Personal information
- Full name: Meg Rodrigues Vitorino Emmerich
- Born: 23 October 1986 (age 39) São Paulo, Brazil
- Occupation: Judoka

Sport
- Country: Brazil
- Sport: Para judo
- Weight class: +70 kg

Medal record
Women's para judo
Representing Brazil
Paralympic Games
| Bronze medal – third place | 2020 Tokyo | +70 kg |
World Championships
| Bronze medal – third place | 2022 Baku | +70 kg |
| Bronze medal – third place | 2018 Lisbon | +70 kg |
Parapan American Games
| Gold medal – first place | 2019 Lima | +70 kg |
| Silver medal – second place | 2023 Santiago | +70 kg |
Pan American Championships
| Silver medal – second place | 2018 Calgary | +70 kg |

Profile at external databases
- IJF: 65028
- JudoInside.com: 121936

= Meg Emmerich =

Brazilian para judoka (born 1986)

Meg Rodrigues Vitorino Emmerich (born 23 October 1986) is a Brazilian para judoka.

==Early life==
Emmerich was born in São Paulo, capital of the state of São Paulo, in 1986. She was born with optic nerve atrophy, a hereditary disease that causes vision loss. She moved to Maringá, a city in the interior of the state of Paraná.

==Judo career==
In 2018, Emmerich competed in two championships representing Brazil.
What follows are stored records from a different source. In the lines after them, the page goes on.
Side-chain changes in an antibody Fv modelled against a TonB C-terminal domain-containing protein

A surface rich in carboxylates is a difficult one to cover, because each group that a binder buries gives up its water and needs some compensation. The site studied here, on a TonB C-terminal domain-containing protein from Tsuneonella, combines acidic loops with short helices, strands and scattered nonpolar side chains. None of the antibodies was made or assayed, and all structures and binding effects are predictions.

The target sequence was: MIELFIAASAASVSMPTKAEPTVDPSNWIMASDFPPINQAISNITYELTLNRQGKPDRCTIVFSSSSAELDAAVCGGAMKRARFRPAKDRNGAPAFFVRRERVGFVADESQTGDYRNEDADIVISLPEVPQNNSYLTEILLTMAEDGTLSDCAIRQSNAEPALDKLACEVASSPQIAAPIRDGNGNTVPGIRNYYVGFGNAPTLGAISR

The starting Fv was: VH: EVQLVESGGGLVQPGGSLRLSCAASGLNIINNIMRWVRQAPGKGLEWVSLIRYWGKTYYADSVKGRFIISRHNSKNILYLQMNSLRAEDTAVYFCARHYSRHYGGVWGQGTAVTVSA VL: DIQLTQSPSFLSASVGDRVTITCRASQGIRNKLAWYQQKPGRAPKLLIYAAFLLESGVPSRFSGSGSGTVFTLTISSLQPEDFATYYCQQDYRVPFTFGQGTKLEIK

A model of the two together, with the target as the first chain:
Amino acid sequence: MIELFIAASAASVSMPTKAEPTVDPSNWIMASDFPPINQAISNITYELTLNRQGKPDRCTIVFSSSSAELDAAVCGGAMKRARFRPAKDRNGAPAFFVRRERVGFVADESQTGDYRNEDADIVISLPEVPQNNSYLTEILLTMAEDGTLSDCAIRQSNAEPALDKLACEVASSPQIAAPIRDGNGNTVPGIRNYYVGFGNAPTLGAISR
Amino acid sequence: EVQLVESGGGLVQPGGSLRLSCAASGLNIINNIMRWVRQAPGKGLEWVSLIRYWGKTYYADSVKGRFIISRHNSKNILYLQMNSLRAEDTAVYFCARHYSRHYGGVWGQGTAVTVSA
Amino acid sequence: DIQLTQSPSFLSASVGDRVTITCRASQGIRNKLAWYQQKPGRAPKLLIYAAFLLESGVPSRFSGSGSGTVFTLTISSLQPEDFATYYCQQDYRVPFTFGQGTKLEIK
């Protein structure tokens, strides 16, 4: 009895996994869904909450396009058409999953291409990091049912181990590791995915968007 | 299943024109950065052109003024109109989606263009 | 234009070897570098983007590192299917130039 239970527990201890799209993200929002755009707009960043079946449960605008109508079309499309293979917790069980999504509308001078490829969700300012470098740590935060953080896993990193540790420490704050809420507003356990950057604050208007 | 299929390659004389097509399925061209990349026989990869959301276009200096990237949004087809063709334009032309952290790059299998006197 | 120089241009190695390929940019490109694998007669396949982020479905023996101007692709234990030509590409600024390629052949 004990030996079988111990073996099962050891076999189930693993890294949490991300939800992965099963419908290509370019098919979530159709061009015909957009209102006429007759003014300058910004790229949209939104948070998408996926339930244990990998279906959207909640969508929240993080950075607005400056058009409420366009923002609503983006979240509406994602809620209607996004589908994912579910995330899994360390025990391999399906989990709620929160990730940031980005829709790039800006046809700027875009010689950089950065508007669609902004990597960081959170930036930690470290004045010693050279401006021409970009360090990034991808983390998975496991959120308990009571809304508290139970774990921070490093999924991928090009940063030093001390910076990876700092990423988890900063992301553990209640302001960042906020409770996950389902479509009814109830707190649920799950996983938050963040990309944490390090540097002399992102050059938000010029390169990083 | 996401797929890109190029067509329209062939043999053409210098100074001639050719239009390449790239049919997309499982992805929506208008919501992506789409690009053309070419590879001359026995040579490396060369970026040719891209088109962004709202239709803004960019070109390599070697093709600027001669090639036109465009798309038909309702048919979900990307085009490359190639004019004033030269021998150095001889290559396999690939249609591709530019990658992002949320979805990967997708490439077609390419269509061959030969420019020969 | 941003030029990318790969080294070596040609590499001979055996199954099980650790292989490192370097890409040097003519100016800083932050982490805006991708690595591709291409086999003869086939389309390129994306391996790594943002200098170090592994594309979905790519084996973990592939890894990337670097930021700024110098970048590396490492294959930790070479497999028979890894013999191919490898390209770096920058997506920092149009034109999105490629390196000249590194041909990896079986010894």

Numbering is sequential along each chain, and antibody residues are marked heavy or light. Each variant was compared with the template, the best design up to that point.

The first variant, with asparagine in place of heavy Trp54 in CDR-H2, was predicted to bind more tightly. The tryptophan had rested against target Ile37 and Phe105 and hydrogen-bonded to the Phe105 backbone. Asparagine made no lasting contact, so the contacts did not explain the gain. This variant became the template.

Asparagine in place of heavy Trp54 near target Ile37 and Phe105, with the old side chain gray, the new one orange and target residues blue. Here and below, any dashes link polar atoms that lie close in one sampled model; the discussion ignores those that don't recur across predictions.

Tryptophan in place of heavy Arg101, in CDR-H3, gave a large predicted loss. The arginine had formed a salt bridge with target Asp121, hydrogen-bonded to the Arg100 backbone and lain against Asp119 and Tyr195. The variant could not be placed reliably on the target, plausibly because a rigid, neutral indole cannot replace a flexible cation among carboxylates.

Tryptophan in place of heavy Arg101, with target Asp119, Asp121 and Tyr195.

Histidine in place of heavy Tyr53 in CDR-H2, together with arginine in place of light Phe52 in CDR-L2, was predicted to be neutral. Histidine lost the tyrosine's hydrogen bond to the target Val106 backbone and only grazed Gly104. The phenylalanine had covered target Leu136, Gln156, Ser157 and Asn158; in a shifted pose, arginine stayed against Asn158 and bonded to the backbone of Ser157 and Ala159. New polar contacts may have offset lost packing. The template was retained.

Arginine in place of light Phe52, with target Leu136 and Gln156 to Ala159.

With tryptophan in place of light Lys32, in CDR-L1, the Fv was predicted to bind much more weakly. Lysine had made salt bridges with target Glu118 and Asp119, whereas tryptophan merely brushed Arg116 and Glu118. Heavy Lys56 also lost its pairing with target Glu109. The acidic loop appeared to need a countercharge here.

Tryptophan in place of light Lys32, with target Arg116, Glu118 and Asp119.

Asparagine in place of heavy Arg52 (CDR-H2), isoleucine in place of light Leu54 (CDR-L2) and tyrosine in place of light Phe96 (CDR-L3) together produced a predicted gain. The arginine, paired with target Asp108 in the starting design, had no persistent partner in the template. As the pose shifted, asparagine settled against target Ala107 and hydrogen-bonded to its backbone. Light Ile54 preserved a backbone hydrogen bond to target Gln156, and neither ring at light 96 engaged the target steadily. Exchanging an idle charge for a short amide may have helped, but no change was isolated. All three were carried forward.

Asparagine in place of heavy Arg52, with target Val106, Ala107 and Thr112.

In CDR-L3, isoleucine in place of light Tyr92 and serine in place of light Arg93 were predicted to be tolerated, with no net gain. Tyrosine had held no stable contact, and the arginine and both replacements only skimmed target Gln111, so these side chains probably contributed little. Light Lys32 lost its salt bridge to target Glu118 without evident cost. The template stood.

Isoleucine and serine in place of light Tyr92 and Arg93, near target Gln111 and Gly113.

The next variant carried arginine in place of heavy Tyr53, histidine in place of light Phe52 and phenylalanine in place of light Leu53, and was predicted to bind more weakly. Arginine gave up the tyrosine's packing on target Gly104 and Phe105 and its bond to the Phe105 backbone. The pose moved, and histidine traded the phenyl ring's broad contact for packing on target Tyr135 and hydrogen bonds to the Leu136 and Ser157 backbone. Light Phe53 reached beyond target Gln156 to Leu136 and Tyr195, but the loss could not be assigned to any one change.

The first was the Pan American Adaptive Judo Championships, held in Calgary, Canada, where she won the silver medal in the +70 kg category. In Lisbon, Portugal, she won the bronze medal for her category at the IBSA Judo World Championships, after losing to South Korean Park Ha-yeong.

Emmerich was part of the Brazilian delegation, to participate in the 2019 Parapan American Games, held in Lima, Peru. She secured gold for Brazil, in the +70 kg category. Due to her victorious performance, she was elected the best judo athlete at the 2019 Paralympic Awards, held by the Brazilian Paralympic Committee (CPB).

Emmerich represented Brazil again, this time, at the 2020 Summer Paralympics, held in 2021 due to the COVID-19 pandemic, in Tokyo, Japan. She won the bronze medal, defeating Mongolian Altantsetseg Nyamaa, in the +70 kg category.

In 2022, Emmerich participated in the World Championships, in Baku, Azerbaijan. In the competition, she won bronze in her category.